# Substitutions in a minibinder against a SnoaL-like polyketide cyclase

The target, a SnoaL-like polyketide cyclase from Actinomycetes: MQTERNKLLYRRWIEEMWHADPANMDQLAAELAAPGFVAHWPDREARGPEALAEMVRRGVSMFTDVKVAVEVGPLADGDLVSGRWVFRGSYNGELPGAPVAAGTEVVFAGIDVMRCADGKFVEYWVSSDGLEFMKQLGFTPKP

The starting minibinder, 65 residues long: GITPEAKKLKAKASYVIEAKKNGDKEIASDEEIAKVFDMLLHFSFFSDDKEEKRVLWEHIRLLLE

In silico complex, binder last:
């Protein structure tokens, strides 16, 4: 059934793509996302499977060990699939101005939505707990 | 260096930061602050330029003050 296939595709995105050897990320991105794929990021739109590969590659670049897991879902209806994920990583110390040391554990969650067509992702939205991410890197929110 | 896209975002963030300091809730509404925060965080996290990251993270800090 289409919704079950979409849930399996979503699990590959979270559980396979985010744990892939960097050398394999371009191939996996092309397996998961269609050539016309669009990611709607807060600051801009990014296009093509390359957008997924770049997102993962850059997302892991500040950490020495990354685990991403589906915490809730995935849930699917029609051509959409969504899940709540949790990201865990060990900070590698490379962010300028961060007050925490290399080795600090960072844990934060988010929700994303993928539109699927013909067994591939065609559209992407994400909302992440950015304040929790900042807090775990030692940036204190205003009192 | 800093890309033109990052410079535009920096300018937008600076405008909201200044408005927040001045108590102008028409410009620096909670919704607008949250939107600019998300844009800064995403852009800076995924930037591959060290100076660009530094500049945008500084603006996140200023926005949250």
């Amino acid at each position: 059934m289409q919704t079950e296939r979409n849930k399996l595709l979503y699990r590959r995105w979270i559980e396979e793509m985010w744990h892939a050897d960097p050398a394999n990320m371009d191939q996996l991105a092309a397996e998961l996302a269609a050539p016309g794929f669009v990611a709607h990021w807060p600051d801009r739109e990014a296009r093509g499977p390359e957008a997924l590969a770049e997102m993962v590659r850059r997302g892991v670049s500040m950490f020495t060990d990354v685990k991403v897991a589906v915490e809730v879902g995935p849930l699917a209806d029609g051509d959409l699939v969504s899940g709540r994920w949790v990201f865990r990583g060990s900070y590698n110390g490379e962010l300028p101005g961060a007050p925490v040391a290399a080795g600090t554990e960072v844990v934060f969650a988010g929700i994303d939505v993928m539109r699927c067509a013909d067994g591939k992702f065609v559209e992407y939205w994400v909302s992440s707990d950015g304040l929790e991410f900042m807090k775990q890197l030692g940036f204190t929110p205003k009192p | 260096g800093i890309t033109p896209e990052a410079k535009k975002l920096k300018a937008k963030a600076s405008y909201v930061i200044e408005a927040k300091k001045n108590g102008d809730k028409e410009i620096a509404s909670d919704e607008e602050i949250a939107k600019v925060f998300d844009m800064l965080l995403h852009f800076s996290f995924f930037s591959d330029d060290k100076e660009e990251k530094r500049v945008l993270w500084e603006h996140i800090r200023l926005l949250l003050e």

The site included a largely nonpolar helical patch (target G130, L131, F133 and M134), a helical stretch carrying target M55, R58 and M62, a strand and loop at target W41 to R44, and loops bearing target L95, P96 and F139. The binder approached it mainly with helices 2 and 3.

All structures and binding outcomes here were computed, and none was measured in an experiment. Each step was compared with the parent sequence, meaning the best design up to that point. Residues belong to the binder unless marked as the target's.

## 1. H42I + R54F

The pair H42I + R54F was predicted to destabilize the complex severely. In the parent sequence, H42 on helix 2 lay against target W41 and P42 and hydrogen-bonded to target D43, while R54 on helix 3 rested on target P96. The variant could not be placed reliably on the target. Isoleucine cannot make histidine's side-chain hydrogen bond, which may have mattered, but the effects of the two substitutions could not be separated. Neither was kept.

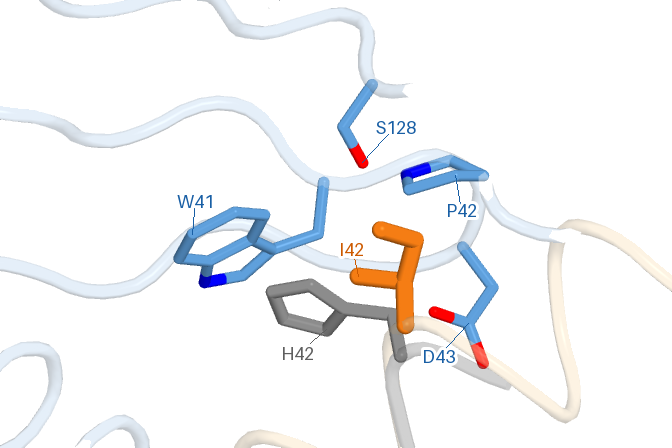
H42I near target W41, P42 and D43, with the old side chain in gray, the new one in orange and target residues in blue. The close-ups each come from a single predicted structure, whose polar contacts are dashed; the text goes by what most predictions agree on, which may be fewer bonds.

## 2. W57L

=-=-=

- EXERCISE DIRECTIONS -
Please copy out the whole listing exactly, minus its pictures.

- WRITTEN REPLY -
# Substitutions in a minibinder against a SnoaL-like polyketide cyclase

The target, a SnoaL-like polyketide cyclase from Actinomycetes: MQTERNKLLYRRWIEEMWHADPANMDQLAAELAAPGFVAHWPDREARGPEALAEMVRRGVSMFTDVKVAVEVGPLADGDLVSGRWVFRGSYNGELPGAPVAAGTEVVFAGIDVMRCADGKFVEYWVSSDGLEFMKQLGFTPKP

The starting minibinder, 65 residues long: GITPEAKKLKAKASYVIEAKKNGDKEIASDEEIAKVFDMLLHFSFFSDDKEEKRVLWEHIRLLLE

In silico complex, binder last:
């Protein structure tokens, strides 16, 4: 059934793509996302499977060990699939101005939505707990 | 260096930061602050330029003050 296939595709995105050897990320991105794929990021739109590969590659670049897991879902209806994920990583110390040391554990969650067509992702939205991410890197929110 | 896209975002963030300091809730509404925060965080996290990251993270800090 289409919704079950979409849930399996979503699990590959979270559980396979985010744990892939960097050398394999371009191939996996092309397996998961269609050539016309669009990611709607807060600051801009990014296009093509390359957008997924770049997102993962850059997302892991500040950490020495990354685990991403589906915490809730995935849930699917029609051509959409969504899940709540949790990201865990060990900070590698490379962010300028961060007050925490290399080795600090960072844990934060988010929700994303993928539109699927013909067994591939065609559209992407994400909302992440950015304040929790900042807090775990030692940036204190205003009192 | 800093890309033109990052410079535009920096300018937008600076405008909201200044408005927040001045108590102008028409410009620096909670919704607008949250939107600019998300844009800064995403852009800076995924930037591959060290100076660009530094500049945008500084603006996140200023926005949250």
């Amino acid at each position: 059934m289409q919704t079950e296939r979409n849930k399996l595709l979503y699990r590959r995105w979270i559980e396979e793509m985010w744990h892939a050897d960097p050398a394999n990320m371009d191939q996996l991105a092309a397996e998961l996302a269609a050539p016309g794929f669009v990611a709607h990021w807060p600051d801009r739109e990014a296009r093509g499977p390359e957008a997924l590969a770049e997102m993962v590659r850059r997302g892991v670049s500040m950490f020495t060990d990354v685990k991403v897991a589906v915490e809730v879902g995935p849930l699917a209806d029609g051509d959409l699939v969504s899940g709540r994920w949790v990201f865990r990583g060990s900070y590698n110390g490379e962010l300028p101005g961060a007050p925490v040391a290399a080795g600090t554990e960072v844990v934060f969650a988010g929700i994303d939505v993928m539109r699927c067509a013909d067994g591939k992702f065609v559209e992407y939205w994400v909302s992440s707990d950015g304040l929790e991410f900042m807090k775990q890197l030692g940036f204190t929110p205003k009192p | 260096g800093i890309t033109p896209e990052a410079k535009k975002l920096k300018a937008k963030a600076s405008y909201v930061i200044e408005a927040k300091k001045n108590g102008d809730k028409e410009i620096a509404s909670d919704e607008e602050i949250a939107k600019v925060f998300d844009m800064l965080l995403h852009f800076s996290f995924f930037s591959d330029d060290k100076e660009e990251k530094r500049v945008l993270w500084e603006h996140i800090r200023l926005l949250l003050e």

The site included a largely nonpolar helical patch (target G130, L131, F133 and M134), a helical stretch carrying target M55, R58 and M62, a strand and loop at target W41 to R44, and loops bearing target L95, P96 and F139. The binder approached it mainly with helices 2 and 3.

All structures and binding outcomes here were computed, and none was measured in an experiment. Each step was compared with the parent sequence, meaning the best design up to that point. Residues belong to the binder unless marked as the target's.

## 1. H42I + R54F

The pair H42I + R54F was predicted to destabilize the complex severely. In the parent sequence, H42 on helix 2 lay against target W41 and P42 and hydrogen-bonded to target D43, while R54 on helix 3 rested on target P96. The variant could not be placed reliably on the target. Isoleucine cannot make histidine's side-chain hydrogen bond, which may have mattered, but the effects of the two substitutions could not be separated. Neither was kept.

H42I near target W41, P42 and D43, with the old side chain in gray, the new one in orange and target residues in blue. The close-ups each come from a single predicted structure, whose polar contacts are dashed; the text goes by what most predictions agree on, which may be fewer bonds.

## 2. W57L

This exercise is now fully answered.